Hof Amsterdam is van oordeel dat de Heffingsambtenaar met de door hem overgelegde gegevens, waaronder door een scanauto gemaakte foto’s, aannemelijk heeft gemaakt dat de auto op de betreffende plaats om 19.33 uur stilstond, zonder dat de daarvoor verschuldigde parkeerbelasting is voldaan.
X, op wie de bewijslast rust, heeft niet aannemelijk gemaakt dat sprake is geweest van ‘onmiddellijk laden en lossen’. De naheffingsaanslag is in beginsel terecht opgelegd.

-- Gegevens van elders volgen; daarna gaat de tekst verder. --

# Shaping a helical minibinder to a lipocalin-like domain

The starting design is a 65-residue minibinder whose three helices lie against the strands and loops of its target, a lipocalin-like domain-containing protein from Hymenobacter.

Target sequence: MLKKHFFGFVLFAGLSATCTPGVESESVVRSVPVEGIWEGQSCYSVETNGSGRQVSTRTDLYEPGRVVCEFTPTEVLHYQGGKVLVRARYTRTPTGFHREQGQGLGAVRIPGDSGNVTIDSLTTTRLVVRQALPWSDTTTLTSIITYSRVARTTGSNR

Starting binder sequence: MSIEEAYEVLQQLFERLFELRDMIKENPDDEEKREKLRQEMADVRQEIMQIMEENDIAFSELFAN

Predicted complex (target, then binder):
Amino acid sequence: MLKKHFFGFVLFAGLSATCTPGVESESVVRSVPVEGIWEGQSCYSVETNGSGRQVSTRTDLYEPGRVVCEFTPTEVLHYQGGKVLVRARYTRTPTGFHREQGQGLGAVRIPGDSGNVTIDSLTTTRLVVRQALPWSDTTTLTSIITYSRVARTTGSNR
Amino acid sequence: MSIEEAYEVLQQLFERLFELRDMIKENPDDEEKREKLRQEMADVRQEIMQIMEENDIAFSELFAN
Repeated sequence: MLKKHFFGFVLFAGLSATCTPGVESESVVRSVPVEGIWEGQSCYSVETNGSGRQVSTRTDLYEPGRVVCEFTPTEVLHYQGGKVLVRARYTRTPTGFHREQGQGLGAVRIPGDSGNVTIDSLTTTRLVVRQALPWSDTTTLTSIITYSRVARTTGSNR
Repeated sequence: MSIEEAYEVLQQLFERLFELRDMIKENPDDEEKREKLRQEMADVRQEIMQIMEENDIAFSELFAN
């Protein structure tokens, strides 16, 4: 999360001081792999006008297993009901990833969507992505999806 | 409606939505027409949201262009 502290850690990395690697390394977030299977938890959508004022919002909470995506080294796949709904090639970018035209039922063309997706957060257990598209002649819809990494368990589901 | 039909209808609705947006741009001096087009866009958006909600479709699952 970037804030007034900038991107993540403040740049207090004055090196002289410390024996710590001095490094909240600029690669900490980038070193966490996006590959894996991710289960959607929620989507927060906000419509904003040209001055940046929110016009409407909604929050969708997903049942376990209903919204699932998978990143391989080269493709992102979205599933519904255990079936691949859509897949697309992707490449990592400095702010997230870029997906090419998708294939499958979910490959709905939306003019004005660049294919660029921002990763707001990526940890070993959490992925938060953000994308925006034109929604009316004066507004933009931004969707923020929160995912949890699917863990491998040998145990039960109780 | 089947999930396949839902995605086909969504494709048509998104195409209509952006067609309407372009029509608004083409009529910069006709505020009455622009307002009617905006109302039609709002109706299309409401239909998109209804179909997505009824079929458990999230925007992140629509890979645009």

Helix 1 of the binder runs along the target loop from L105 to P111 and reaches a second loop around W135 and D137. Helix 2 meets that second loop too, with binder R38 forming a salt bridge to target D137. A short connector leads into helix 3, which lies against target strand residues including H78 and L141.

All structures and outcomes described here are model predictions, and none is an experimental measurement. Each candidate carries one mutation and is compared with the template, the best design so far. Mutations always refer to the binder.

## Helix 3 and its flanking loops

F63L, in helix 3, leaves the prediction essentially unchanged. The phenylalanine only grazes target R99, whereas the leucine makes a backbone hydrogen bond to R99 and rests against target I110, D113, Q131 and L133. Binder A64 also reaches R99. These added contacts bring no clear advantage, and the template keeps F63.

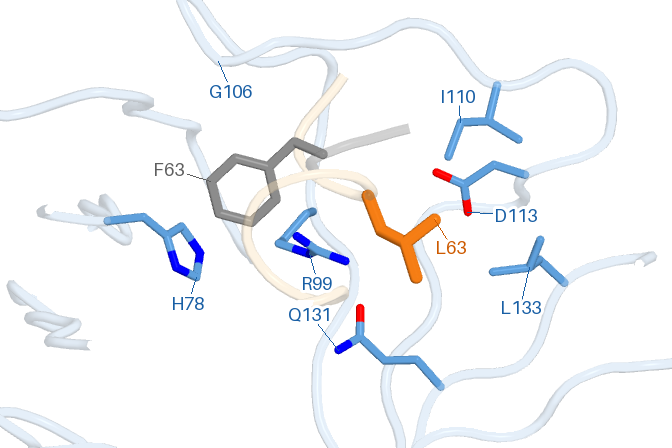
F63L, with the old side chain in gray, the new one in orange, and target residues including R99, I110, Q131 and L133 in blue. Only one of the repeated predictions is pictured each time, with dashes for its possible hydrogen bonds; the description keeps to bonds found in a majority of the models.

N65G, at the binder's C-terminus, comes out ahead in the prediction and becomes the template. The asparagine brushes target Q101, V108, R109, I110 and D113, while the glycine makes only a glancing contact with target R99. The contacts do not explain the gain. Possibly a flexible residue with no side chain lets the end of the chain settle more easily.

Ook het standpunt van X dat de Heffingsambtenaar in strijd heeft gehandeld met het arrest HR 18 januari 2019, 18/03317, ECLI:NL:HR:2019:56, NLF 2019/0253, met noot van Smits, faalt. In de verordening en in de daarvan deel uitmakende tarieventabel is kenbaar gemaakt dat naar de parkeerduur van een uur wordt nageheven. Gelet hierop is de naheffingsaanslag op een juiste wijze berekend en vastgesteld. Het hoger beroep is ongegrond.
BRON
Uitspraak van de derde meervoudige belastingkamer op het hoger beroep van X, woonachtig te Z, belanghebbende, (gemachtigde: A) tegen de uitspraak van 6 december 2021 in de zaak met kenmerk AMS21/3354 van de rechtbank Amsterdam (hierna: de rechtbank) in het geding tussen
belanghebbende
en
de heffingsambtenaar van de gemeente Amsterdam, de heffingsambtenaar.

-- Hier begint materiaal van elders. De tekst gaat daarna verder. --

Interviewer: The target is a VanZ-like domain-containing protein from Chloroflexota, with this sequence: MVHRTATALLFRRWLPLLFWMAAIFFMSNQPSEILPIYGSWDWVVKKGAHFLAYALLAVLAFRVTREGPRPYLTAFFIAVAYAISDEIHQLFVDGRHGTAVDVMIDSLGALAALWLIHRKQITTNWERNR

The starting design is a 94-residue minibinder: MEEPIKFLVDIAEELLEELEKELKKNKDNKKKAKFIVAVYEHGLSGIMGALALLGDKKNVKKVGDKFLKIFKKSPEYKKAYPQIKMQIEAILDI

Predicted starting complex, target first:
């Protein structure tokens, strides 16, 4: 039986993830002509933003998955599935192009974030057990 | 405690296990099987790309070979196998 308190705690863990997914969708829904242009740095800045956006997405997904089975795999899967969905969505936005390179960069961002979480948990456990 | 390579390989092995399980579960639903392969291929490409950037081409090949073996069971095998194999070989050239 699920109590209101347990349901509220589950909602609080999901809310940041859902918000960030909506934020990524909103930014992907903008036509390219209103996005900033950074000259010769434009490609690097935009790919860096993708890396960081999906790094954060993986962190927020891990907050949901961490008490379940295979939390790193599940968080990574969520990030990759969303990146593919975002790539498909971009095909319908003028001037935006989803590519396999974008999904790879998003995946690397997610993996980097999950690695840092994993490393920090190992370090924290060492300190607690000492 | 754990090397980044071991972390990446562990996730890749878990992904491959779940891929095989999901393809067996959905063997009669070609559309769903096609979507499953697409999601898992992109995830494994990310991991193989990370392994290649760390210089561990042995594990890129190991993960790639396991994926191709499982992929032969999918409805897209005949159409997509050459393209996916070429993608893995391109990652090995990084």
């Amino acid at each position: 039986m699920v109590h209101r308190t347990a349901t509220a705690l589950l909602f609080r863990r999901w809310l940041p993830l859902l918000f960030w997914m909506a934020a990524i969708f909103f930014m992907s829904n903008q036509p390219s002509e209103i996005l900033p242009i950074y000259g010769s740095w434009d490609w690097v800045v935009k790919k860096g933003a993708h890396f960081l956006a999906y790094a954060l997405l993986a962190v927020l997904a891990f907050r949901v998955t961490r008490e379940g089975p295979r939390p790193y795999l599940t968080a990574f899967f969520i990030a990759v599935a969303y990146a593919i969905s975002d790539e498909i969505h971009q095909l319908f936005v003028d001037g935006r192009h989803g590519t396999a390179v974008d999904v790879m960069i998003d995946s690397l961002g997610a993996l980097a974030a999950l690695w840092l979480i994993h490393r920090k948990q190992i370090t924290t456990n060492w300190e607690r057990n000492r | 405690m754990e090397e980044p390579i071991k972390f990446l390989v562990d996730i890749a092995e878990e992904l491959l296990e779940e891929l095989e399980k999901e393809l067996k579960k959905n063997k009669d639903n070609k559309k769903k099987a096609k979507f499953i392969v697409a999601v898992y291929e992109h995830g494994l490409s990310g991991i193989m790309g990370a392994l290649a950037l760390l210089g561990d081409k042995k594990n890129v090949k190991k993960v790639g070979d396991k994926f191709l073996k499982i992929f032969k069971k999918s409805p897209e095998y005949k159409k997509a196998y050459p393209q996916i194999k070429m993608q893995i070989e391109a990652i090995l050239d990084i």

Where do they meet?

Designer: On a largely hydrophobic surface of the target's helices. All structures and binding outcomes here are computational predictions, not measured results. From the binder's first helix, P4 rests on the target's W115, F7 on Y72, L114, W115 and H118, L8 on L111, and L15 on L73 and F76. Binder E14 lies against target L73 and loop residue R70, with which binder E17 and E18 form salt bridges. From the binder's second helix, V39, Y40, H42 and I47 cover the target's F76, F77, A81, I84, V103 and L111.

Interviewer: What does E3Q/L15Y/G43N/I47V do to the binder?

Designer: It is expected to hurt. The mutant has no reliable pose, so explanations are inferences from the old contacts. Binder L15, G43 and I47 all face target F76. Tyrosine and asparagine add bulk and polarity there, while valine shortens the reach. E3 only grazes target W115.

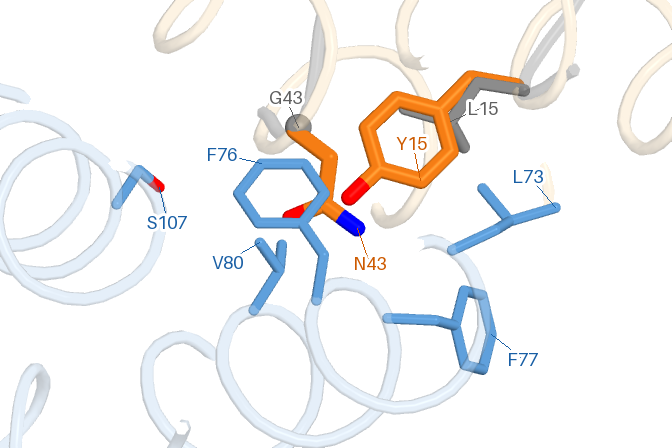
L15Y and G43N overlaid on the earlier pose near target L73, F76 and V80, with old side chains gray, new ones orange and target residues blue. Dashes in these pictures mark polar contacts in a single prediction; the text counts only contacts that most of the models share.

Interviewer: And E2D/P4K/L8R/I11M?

1. Ontstaan en loop van het geding
1.1. De heffingsambtenaar heeft met dagtekening 13 januari 2021 aan belanghebbende een naheffingsaanslag parkeerbelasting opgelegd van € 69,80, bestaande uit € 4,50 aan nageheven parkeerbelasting en € 65,30 aan kosten. Belanghebbende heeft tegen de naheffingsaanslag bezwaar gemaakt.
1.2. Bij uitspraak op bezwaar van 13 mei 2021 heeft de heffingsambtenaar het bezwaar ongegrond verklaard en de naheffingsaanslag gehandhaafd.
1.3. Belanghebbende heeft tegen de uitspraak op bezwaar beroep ingesteld. In haar uitspraak van 6 december 2021 heeft de rechtbank het beroep ongegrond verklaard.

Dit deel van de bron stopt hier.